[Dataset excerpts]

• • • • • • •

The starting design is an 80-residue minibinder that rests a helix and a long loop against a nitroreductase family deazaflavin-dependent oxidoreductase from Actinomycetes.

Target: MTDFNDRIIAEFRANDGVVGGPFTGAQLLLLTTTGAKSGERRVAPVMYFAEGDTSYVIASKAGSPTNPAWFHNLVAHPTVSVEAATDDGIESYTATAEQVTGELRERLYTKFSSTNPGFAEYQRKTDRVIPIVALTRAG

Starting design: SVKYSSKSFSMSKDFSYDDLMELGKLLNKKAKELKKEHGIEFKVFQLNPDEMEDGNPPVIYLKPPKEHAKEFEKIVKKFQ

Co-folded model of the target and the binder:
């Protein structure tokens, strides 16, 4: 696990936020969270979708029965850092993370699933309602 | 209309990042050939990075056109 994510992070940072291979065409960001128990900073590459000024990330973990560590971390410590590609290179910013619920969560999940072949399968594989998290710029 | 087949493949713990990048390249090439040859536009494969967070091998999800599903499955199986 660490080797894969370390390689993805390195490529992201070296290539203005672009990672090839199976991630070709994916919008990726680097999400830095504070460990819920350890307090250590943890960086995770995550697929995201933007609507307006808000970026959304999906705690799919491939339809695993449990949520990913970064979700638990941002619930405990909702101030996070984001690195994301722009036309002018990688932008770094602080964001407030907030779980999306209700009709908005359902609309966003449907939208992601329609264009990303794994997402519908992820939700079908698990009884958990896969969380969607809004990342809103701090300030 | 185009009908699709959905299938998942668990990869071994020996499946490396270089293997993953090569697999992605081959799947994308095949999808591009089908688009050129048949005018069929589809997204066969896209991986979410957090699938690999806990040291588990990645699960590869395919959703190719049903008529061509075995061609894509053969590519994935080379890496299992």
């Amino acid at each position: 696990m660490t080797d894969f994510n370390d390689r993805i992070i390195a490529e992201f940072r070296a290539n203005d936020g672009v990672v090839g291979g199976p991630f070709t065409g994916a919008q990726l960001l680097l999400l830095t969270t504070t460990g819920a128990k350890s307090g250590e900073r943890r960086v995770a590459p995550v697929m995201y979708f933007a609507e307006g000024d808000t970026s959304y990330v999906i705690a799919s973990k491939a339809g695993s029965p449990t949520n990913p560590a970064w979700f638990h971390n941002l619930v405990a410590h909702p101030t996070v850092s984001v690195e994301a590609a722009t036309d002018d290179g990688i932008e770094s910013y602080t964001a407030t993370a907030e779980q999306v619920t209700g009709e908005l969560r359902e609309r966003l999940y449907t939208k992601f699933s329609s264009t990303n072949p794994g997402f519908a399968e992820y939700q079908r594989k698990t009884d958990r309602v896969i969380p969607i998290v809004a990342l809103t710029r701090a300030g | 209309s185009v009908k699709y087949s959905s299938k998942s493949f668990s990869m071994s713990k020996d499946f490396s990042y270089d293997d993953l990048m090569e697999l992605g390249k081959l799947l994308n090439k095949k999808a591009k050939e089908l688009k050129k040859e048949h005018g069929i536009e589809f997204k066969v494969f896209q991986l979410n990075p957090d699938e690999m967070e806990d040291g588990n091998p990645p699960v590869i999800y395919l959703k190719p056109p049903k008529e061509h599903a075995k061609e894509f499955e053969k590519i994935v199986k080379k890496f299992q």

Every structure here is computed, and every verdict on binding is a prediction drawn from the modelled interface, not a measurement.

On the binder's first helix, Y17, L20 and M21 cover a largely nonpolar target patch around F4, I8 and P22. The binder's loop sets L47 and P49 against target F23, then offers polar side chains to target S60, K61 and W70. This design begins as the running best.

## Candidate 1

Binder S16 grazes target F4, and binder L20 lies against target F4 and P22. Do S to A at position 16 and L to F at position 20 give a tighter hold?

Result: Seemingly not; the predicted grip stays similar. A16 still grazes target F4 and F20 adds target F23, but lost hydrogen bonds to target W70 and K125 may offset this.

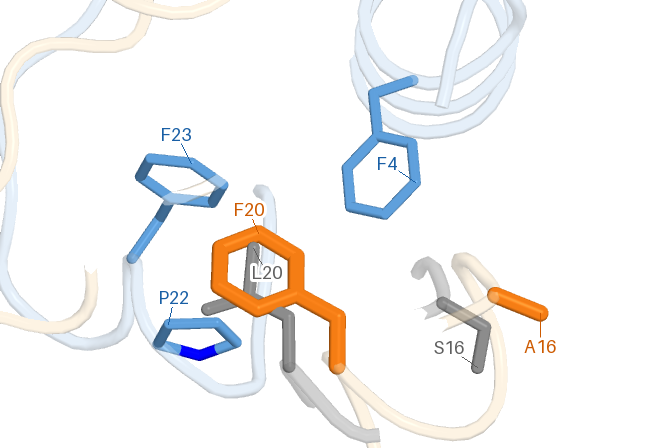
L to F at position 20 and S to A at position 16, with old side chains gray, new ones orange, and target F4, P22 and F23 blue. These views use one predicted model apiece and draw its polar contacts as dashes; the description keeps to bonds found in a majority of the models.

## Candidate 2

• • • • • • •

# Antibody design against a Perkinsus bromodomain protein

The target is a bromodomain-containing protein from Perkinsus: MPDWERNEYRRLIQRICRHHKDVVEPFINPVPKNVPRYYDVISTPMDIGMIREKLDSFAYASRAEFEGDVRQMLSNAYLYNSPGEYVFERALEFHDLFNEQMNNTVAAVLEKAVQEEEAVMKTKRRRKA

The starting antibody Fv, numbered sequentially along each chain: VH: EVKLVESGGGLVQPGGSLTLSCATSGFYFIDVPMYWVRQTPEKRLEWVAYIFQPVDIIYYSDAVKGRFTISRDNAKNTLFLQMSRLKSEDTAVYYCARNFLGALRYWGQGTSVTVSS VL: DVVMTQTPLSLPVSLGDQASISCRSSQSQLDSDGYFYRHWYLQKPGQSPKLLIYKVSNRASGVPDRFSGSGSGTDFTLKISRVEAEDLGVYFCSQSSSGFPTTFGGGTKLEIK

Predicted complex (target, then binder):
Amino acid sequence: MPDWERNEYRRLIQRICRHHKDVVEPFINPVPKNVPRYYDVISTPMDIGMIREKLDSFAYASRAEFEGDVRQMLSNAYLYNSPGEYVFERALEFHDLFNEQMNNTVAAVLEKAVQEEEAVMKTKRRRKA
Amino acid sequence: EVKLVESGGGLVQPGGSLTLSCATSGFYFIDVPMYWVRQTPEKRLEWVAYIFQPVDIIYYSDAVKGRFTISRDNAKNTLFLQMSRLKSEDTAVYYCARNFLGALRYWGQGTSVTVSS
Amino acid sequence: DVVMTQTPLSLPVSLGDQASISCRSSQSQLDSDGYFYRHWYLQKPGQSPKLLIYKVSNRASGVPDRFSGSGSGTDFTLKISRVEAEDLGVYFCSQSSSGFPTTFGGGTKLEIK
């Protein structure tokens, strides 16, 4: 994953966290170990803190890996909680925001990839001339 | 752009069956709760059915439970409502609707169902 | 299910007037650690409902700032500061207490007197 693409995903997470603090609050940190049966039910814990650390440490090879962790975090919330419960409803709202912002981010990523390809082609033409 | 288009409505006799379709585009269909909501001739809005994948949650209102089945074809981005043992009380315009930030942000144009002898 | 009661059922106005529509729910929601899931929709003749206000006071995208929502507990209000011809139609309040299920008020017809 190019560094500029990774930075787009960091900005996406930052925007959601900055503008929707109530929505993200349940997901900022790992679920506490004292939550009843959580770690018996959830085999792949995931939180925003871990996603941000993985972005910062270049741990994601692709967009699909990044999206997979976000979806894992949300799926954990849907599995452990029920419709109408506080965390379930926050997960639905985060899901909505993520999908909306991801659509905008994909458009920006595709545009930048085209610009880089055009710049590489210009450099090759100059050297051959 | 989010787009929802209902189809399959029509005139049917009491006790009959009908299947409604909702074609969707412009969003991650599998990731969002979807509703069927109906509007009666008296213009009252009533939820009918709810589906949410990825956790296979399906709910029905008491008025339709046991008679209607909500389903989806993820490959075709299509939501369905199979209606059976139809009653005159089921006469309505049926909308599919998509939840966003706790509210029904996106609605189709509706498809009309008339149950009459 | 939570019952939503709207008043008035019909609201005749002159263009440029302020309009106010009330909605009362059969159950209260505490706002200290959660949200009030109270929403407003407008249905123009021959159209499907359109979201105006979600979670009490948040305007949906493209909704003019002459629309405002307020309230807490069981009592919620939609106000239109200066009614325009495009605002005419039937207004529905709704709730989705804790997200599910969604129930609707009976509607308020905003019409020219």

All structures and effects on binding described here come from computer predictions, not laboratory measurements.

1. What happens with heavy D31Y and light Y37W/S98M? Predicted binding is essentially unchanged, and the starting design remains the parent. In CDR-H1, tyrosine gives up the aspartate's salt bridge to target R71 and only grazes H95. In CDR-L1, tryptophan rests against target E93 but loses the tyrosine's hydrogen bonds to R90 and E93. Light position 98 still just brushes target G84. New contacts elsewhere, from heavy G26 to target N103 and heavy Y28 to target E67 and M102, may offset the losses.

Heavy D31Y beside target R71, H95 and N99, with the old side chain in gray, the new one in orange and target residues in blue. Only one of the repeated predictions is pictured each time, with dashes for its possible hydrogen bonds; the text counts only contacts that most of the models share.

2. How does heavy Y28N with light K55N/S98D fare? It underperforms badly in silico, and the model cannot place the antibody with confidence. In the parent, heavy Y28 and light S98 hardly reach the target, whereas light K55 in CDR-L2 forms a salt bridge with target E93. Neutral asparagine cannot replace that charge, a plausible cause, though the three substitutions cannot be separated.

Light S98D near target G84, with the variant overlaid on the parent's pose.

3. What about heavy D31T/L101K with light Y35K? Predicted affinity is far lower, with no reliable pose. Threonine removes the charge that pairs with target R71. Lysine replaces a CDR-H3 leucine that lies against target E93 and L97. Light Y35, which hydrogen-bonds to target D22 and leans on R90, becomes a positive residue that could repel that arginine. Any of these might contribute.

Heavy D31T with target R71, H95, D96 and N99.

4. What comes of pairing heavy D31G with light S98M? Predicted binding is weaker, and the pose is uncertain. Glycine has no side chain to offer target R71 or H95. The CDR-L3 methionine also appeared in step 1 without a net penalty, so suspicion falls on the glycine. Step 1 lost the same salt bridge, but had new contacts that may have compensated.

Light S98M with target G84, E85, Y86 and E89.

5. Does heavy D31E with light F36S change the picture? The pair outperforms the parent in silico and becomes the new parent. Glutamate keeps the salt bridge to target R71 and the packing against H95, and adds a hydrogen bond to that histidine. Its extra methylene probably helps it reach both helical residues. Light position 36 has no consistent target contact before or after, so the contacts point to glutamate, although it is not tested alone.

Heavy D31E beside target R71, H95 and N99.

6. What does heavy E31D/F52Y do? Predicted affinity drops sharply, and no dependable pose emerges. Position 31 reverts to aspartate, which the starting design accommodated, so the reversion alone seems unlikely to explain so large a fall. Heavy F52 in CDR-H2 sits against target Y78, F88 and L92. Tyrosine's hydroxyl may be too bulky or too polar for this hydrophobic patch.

• • • • • • •

» **Task requirements**: Retype exactly, and only, the lines above from the one where "1. What happens" occurs up to and including the one where "Heavy D31Y beside" occurs.

» **Exercise answer**:
1. What happens with heavy D31Y and light Y37W/S98M? Predicted binding is essentially unchanged, and the starting design remains the parent. In CDR-H1, tyrosine gives up the aspartate's salt bridge to target R71 and only grazes H95. In CDR-L1, tryptophan rests against target E93 but loses the tyrosine's hydrogen bonds to R90 and E93. Light position 98 still just brushes target G84. New contacts elsewhere, from heavy G26 to target N103 and heavy Y28 to target E67 and M102, may offset the losses.

Heavy D31Y beside target R71, H95 and N99, with the old side chain in gray, the new one in orange and target residues in blue. Only one of the repeated predictions is pictured each time, with dashes for its possible hydrogen bonds; the text counts only contacts that most of the models share.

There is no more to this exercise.